▶ [What is being asked] Across the whole listing, filter for the string "rings" and copy every line that has it.

▶ [Records for processing]
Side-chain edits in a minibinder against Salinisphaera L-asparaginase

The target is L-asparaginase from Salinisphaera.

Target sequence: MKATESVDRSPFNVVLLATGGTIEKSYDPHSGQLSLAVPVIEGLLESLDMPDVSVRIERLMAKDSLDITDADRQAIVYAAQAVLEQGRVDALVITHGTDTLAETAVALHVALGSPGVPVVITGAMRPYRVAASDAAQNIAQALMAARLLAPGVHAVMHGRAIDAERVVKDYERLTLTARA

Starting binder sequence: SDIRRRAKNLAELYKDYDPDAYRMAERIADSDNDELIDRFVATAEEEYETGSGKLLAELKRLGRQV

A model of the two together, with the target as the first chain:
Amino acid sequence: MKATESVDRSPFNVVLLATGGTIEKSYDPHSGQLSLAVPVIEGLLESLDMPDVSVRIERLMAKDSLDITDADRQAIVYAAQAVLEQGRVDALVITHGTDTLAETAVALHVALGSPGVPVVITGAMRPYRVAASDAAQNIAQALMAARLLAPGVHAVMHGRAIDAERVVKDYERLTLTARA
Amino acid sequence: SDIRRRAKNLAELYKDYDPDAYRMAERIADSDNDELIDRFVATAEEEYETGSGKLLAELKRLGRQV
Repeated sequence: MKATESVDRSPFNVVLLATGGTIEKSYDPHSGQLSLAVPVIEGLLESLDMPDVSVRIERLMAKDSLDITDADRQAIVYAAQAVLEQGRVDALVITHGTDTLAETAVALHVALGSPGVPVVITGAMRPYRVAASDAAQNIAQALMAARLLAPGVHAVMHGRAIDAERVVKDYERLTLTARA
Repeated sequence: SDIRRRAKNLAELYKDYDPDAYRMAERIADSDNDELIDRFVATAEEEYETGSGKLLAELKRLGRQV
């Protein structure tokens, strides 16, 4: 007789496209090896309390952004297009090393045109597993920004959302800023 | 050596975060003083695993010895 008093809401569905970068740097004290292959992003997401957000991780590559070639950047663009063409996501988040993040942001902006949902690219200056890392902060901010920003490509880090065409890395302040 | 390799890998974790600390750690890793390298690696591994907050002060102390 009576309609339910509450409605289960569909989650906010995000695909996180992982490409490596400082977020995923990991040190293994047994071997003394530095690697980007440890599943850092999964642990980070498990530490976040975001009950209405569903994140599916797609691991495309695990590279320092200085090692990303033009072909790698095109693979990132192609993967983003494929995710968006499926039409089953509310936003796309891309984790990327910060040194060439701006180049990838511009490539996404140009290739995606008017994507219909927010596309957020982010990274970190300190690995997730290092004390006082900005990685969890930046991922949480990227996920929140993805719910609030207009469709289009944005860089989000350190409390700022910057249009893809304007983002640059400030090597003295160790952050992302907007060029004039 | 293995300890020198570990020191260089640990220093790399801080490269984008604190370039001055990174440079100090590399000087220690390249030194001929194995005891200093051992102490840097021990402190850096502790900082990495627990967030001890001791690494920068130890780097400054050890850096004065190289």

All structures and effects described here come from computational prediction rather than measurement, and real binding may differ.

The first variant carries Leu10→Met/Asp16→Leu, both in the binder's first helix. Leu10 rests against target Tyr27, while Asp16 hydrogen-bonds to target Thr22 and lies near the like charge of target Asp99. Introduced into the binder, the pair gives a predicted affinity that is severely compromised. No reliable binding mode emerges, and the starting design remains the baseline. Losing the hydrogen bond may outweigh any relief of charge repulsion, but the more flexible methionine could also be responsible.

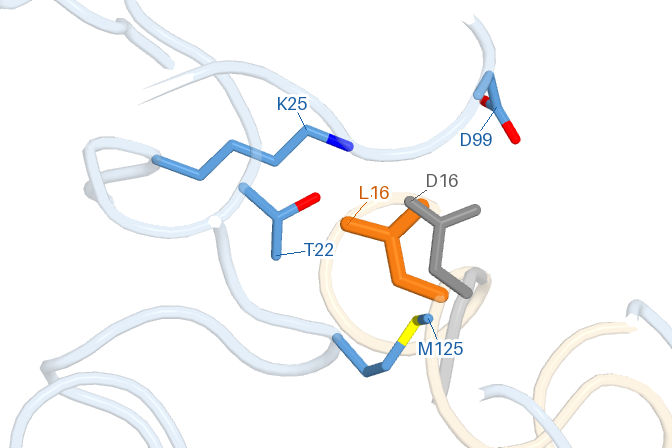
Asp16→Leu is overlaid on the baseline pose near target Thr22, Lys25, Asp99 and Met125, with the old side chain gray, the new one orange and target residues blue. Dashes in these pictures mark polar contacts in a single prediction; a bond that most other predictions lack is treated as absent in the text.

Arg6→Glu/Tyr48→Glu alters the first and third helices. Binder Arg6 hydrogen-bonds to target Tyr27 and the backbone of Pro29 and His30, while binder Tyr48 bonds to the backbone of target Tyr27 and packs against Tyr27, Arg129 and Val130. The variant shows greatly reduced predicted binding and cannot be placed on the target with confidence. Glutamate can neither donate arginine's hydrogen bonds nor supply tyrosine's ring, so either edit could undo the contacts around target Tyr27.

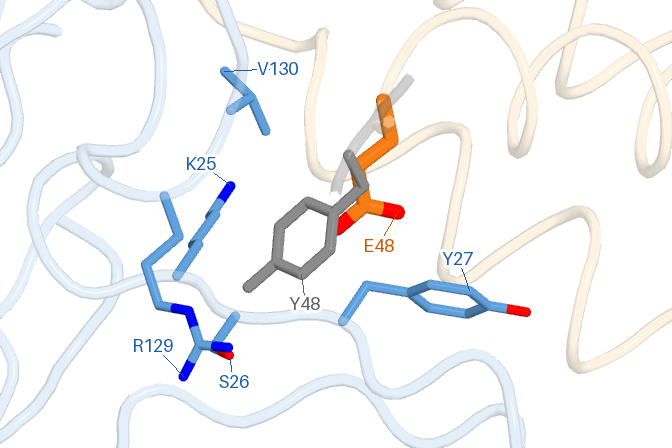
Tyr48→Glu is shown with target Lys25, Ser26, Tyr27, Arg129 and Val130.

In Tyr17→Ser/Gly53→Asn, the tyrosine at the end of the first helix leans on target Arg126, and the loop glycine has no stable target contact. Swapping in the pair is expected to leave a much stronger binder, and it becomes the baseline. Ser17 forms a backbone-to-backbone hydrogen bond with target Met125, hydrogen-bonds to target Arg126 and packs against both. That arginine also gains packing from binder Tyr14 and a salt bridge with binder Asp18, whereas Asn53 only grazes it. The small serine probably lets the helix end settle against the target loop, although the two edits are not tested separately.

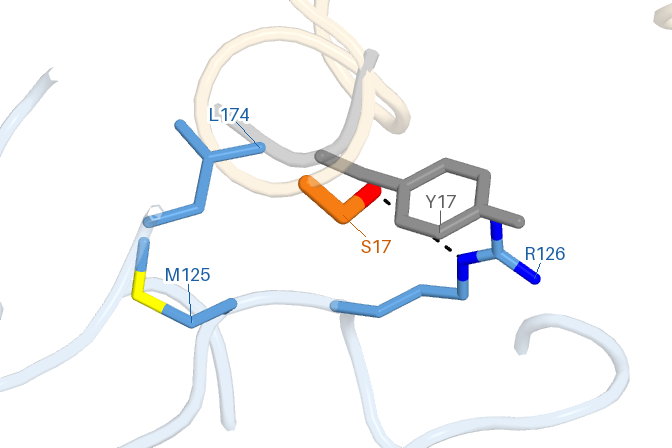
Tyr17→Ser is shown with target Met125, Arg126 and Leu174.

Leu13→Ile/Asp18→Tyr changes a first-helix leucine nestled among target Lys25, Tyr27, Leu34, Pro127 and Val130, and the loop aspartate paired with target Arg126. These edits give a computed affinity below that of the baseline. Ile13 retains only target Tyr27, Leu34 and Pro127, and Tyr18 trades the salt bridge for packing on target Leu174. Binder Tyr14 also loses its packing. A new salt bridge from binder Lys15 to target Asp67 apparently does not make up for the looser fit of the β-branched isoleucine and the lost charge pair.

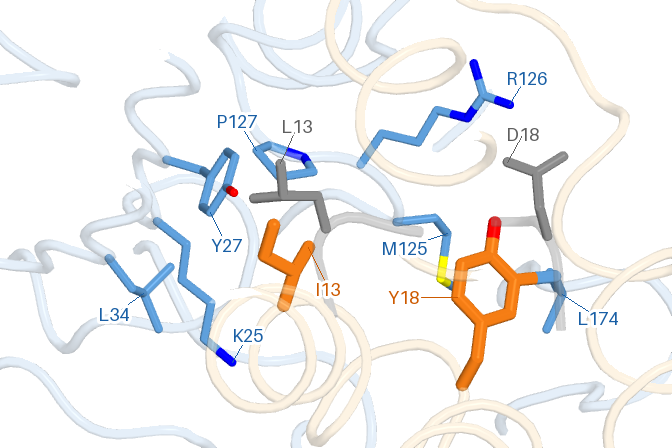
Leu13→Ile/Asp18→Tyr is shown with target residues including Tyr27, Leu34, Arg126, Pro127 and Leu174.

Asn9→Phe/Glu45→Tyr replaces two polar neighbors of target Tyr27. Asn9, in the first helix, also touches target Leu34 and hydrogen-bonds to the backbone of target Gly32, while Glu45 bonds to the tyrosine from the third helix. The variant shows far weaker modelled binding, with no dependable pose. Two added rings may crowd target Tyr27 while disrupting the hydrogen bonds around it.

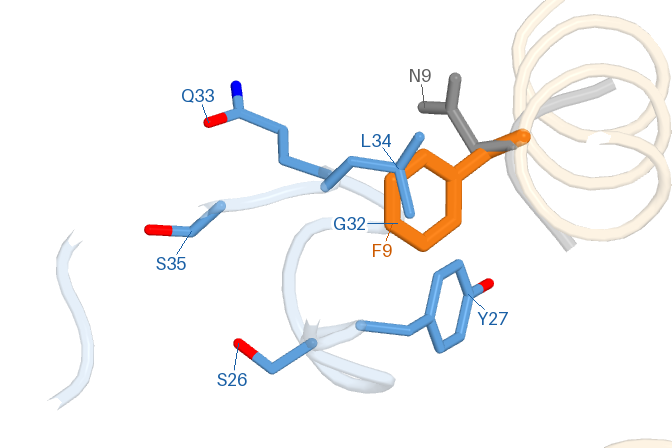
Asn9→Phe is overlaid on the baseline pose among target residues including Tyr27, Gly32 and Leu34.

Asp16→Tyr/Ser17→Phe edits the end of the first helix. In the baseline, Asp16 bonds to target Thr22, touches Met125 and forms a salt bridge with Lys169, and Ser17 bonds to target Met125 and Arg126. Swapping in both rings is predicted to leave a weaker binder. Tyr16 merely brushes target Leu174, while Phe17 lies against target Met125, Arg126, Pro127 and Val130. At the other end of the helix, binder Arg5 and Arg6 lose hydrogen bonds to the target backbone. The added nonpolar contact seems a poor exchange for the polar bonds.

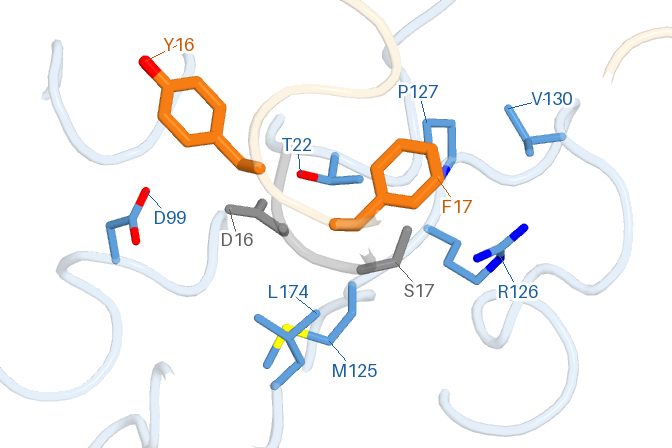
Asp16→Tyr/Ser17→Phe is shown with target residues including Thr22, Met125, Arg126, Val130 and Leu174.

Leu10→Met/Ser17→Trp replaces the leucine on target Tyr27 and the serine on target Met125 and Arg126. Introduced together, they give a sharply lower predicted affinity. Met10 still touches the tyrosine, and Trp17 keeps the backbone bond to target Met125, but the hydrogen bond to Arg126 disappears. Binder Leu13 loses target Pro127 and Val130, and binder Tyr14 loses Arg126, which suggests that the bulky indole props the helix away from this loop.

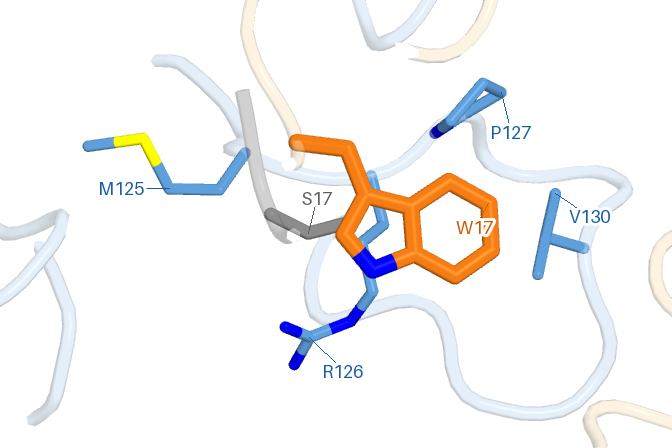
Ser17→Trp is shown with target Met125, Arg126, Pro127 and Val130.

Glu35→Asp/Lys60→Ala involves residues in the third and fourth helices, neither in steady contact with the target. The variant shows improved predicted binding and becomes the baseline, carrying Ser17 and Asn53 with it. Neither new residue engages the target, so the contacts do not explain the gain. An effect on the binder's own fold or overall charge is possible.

* * *

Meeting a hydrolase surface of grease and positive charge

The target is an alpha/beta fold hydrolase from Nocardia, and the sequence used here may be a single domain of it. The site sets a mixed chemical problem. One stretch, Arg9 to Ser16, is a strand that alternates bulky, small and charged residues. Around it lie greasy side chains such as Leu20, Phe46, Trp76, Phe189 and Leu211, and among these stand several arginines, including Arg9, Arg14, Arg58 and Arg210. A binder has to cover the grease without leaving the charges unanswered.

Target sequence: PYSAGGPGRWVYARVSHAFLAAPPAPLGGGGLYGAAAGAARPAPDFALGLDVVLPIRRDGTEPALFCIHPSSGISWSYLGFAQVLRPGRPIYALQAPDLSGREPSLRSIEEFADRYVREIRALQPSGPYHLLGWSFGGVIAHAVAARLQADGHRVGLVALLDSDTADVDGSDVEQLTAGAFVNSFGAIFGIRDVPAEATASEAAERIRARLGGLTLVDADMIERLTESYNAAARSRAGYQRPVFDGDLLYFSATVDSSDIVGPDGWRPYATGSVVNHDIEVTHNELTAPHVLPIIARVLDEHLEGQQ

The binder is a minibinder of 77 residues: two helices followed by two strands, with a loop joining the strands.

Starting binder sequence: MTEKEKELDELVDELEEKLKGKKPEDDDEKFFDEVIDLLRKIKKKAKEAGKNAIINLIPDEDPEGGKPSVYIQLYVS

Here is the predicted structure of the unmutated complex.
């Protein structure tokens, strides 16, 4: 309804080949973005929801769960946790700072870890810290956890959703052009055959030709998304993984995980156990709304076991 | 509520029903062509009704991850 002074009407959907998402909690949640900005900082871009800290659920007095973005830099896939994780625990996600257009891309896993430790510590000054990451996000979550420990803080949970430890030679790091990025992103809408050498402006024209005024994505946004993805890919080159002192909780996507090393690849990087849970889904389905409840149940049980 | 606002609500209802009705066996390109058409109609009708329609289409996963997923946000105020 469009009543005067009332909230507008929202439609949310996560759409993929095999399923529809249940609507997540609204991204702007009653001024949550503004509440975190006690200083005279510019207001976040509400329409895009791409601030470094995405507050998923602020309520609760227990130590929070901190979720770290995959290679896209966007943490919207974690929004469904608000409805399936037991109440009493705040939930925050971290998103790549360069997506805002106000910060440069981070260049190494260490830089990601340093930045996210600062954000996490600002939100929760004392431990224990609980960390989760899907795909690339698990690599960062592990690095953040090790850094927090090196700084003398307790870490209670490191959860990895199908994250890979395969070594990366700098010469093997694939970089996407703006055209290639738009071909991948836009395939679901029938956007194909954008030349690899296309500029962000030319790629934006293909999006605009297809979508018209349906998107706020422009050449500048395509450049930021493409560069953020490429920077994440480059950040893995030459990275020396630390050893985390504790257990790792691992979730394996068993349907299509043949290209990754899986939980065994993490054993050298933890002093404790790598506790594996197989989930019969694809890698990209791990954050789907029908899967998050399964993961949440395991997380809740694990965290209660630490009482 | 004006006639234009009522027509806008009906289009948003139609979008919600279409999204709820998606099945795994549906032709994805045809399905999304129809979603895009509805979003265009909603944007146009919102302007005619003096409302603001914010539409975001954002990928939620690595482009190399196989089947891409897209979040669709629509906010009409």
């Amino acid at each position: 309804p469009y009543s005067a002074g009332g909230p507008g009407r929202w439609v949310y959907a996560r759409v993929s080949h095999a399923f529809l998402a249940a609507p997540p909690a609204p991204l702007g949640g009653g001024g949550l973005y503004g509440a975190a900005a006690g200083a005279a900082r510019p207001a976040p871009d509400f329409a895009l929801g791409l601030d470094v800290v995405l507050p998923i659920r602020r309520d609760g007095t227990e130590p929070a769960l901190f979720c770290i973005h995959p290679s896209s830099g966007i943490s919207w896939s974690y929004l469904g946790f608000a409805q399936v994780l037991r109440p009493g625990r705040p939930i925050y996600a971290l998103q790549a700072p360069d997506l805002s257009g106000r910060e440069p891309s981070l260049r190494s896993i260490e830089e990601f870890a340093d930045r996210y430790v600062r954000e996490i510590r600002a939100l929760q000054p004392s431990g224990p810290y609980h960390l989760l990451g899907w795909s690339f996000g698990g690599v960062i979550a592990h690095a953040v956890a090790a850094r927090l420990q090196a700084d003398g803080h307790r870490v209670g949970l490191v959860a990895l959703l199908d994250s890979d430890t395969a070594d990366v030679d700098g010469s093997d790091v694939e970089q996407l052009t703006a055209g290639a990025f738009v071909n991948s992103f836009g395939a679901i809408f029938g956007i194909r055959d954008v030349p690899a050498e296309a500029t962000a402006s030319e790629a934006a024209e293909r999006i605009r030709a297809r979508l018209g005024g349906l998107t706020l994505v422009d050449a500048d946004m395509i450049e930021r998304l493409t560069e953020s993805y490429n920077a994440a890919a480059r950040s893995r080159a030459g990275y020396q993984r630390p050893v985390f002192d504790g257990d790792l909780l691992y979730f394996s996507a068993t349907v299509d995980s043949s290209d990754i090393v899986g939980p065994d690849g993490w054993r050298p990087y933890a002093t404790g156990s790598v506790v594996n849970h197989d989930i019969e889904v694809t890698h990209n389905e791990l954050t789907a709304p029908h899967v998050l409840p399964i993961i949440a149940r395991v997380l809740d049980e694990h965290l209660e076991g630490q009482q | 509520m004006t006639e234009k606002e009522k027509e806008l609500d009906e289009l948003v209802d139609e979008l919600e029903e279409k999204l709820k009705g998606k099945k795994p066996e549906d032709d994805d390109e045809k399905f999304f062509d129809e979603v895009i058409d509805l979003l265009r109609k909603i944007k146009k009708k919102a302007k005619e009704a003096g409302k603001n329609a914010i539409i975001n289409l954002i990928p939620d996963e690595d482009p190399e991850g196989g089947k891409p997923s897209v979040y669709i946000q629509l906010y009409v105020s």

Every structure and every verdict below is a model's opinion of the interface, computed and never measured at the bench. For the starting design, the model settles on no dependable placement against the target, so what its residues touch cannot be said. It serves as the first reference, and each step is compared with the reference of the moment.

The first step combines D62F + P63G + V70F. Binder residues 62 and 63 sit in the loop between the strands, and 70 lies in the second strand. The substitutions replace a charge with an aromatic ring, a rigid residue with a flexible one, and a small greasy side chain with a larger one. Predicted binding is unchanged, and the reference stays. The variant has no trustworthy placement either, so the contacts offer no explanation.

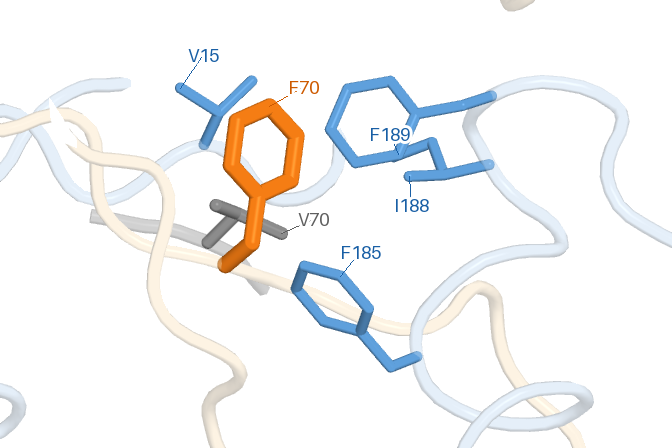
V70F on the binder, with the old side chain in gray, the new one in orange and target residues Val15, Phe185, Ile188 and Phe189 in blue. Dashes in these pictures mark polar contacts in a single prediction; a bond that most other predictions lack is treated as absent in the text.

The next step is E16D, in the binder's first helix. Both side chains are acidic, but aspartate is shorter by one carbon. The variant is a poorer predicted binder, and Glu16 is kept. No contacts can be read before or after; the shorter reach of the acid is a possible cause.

▶ [Problem solution]
Asn9→Phe/Glu45→Tyr replaces two polar neighbors of target Tyr27. Asn9, in the first helix, also touches target Leu34 and hydrogen-bonds to the backbone of target Gly32, while Glu45 bonds to the tyrosine from the third helix. The variant shows far weaker modelled binding, with no dependable pose. Two added rings may crowd target Tyr27 while disrupting the hydrogen bonds around it.
Asp16→Tyr/Ser17→Phe edits the end of the first helix. In the baseline, Asp16 bonds to target Thr22, touches Met125 and forms a salt bridge with Lys169, and Ser17 bonds to target Met125 and Arg126. Swapping in both rings is predicted to leave a weaker binder. Tyr16 merely brushes target Leu174, while Phe17 lies against target Met125, Arg126, Pro127 and Val130. At the other end of the helix, binder Arg5 and Arg6 lose hydrogen bonds to the target backbone. The added nonpolar contact seems a poor exchange for the polar bonds.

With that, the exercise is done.